[Items from a dataset]
━━━━━━━━
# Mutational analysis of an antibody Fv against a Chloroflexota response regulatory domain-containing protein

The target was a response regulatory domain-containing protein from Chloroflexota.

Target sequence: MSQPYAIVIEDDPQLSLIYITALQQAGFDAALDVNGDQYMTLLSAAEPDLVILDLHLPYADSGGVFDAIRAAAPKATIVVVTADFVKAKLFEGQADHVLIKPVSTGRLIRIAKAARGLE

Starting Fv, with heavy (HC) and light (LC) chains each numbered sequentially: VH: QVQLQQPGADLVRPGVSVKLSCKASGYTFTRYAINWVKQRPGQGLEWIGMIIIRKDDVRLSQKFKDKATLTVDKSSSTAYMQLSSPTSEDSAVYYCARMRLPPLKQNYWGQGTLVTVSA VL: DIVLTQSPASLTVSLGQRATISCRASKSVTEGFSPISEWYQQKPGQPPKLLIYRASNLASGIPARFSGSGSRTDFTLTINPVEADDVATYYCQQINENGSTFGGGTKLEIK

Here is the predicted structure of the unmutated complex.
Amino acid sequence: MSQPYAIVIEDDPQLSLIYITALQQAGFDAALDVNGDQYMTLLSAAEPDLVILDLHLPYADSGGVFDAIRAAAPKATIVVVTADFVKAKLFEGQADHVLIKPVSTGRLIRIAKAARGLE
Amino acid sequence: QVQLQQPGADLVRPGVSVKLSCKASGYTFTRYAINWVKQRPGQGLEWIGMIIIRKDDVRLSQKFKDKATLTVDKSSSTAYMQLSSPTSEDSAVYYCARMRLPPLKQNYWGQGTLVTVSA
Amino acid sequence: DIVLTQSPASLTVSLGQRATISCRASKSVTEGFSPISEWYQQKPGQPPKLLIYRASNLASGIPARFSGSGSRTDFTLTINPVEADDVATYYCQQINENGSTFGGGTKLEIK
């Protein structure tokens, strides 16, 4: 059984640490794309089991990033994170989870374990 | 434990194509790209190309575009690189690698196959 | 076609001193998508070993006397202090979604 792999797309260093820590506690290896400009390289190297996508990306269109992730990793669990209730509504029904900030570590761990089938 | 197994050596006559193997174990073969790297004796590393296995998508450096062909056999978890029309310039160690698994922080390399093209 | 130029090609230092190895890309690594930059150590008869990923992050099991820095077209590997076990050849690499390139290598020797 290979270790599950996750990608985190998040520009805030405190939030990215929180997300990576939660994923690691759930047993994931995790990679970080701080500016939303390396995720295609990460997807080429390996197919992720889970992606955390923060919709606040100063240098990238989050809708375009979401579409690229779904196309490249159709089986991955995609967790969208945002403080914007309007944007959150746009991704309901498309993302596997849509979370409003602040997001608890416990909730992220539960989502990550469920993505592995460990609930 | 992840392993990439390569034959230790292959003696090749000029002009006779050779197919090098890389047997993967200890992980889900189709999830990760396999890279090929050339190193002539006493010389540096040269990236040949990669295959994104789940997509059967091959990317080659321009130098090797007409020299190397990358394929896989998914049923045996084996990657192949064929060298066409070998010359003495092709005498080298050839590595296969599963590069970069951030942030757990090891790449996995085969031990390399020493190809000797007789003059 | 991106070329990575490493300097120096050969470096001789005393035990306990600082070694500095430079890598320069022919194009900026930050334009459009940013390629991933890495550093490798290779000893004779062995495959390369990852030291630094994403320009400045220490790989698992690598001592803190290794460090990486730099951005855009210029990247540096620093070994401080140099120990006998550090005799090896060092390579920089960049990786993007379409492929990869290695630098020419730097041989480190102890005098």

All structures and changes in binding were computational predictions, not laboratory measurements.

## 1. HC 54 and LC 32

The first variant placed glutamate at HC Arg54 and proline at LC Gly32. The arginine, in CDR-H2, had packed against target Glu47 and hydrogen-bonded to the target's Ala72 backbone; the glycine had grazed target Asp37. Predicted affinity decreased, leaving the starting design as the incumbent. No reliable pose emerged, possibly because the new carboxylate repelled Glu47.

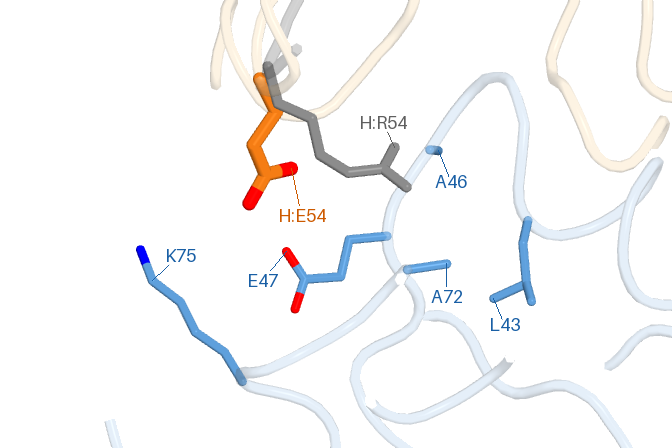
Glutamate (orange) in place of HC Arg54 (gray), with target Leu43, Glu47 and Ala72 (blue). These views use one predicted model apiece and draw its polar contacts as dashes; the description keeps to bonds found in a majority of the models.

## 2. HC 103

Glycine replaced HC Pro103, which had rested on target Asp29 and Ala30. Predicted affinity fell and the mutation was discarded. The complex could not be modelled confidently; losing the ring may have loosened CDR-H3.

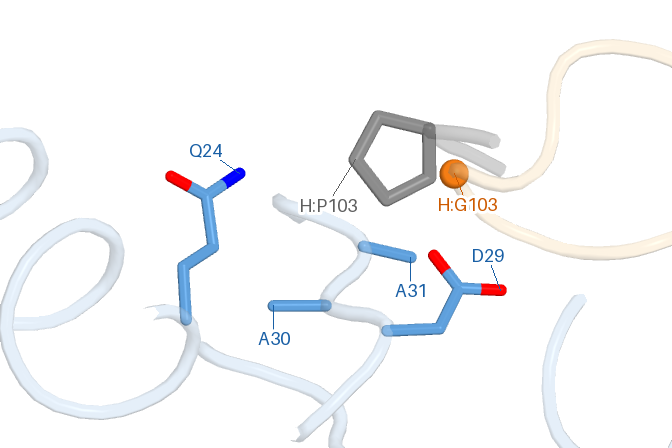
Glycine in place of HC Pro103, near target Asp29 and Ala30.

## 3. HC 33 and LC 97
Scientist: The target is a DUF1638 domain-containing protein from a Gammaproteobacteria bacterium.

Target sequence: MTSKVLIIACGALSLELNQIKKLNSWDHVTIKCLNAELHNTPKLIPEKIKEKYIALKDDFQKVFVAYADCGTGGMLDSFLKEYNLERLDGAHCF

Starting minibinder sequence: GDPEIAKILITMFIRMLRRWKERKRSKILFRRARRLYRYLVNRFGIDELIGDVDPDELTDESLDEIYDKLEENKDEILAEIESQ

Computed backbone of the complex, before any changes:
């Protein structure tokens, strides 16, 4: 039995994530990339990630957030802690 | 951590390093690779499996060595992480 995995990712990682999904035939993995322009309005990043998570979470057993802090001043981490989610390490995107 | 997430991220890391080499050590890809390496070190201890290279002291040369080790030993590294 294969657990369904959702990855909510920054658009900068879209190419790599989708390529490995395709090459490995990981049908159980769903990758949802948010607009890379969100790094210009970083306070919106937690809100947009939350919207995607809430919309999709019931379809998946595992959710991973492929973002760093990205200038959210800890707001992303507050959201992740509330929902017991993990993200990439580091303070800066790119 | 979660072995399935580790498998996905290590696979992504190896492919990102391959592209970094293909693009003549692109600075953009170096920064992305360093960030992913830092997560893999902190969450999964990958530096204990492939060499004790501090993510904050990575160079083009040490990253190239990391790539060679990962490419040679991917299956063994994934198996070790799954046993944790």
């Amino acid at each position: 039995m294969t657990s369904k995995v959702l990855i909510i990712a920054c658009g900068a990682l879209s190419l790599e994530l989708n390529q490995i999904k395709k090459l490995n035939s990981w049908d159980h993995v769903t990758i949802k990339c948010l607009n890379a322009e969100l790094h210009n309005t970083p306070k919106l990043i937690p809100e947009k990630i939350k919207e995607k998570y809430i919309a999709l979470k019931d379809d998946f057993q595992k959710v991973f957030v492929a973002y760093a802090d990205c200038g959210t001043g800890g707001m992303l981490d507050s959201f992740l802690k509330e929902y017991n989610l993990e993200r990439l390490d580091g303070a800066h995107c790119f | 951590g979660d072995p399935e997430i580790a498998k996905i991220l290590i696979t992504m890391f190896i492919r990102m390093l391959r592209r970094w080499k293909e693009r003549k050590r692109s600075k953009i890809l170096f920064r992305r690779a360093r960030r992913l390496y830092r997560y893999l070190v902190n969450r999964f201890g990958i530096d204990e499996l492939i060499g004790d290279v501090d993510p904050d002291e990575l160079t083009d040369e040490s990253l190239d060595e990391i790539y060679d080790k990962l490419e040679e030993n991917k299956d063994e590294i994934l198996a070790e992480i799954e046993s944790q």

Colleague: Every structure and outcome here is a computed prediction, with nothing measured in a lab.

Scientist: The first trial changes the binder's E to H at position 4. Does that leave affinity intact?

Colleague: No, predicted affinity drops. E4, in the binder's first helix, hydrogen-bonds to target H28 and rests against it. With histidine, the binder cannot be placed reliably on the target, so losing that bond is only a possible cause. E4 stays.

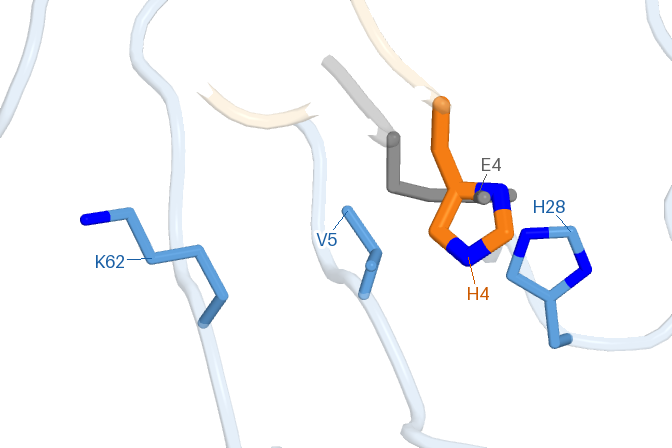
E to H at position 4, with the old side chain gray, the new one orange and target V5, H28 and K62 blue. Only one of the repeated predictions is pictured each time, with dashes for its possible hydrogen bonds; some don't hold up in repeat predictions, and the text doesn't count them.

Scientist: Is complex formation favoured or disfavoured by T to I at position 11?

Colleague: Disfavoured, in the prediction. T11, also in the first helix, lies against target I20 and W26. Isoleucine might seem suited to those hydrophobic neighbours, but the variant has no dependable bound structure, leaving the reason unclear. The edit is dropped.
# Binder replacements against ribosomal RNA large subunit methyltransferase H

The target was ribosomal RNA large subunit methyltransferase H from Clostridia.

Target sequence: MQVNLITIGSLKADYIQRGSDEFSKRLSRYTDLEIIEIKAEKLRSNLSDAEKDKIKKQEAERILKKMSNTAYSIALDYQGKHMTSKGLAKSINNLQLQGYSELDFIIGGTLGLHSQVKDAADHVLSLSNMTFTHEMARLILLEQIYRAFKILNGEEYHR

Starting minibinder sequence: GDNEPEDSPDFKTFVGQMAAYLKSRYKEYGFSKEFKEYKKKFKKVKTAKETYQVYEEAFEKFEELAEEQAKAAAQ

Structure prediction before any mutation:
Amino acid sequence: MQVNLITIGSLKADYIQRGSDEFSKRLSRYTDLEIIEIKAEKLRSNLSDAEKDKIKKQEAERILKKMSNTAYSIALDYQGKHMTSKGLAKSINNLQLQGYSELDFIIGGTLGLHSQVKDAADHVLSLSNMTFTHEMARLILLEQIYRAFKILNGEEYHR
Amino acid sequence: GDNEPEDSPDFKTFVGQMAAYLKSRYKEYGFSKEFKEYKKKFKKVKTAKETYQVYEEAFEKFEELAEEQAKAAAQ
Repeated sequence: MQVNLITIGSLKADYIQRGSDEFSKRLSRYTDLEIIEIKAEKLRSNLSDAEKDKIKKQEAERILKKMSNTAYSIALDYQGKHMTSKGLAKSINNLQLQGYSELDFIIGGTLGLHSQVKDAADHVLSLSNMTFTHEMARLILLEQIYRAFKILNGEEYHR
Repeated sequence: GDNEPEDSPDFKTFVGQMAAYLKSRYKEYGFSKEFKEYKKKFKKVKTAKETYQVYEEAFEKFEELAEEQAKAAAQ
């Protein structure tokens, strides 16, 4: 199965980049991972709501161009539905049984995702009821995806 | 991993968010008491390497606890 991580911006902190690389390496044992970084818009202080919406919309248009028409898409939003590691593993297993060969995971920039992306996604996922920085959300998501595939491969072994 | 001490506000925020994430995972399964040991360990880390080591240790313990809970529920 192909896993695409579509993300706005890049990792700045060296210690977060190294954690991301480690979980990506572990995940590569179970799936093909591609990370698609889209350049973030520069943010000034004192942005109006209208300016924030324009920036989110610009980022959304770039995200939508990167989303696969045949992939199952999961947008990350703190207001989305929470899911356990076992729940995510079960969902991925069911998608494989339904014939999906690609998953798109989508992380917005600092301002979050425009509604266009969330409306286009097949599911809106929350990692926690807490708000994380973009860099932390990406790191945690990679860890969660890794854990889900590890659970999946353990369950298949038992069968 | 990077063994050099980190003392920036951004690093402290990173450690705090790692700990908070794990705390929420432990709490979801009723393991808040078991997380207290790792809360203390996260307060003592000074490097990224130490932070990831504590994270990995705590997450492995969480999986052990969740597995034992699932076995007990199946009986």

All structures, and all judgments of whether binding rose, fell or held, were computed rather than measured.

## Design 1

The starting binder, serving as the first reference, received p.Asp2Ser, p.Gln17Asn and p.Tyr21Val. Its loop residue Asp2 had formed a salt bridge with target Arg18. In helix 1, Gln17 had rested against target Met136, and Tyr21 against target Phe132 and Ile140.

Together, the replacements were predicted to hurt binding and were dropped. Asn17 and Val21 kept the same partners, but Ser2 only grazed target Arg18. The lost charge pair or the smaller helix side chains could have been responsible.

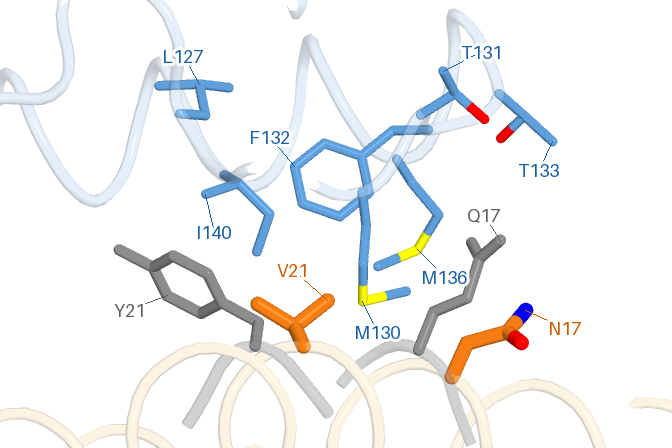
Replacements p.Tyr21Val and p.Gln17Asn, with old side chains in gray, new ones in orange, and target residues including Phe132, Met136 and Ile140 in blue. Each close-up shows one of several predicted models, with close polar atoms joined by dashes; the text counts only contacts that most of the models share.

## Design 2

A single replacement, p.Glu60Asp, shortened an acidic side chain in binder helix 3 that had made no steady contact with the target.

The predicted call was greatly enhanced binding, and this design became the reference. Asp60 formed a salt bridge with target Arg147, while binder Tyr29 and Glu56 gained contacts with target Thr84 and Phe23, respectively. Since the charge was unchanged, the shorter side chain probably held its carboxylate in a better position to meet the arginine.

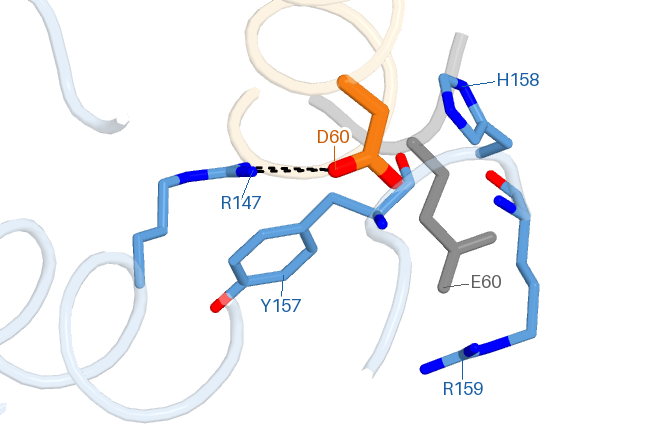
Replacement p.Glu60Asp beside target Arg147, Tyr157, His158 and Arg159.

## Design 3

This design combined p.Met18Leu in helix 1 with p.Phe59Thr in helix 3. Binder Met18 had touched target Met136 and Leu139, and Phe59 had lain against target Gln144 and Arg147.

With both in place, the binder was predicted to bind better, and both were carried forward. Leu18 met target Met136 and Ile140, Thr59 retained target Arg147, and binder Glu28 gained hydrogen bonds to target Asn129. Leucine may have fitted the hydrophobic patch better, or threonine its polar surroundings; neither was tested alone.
━━━━━━━━
> _What the task asks_
Copy out, word for word, the part of the entries above that begins at the line with "All structures, and" and ends at the line with "## Design 1", including both.

> _Answer to the exercise_
All structures, and all judgments of whether binding rose, fell or held, were computed rather than measured.

## Design 1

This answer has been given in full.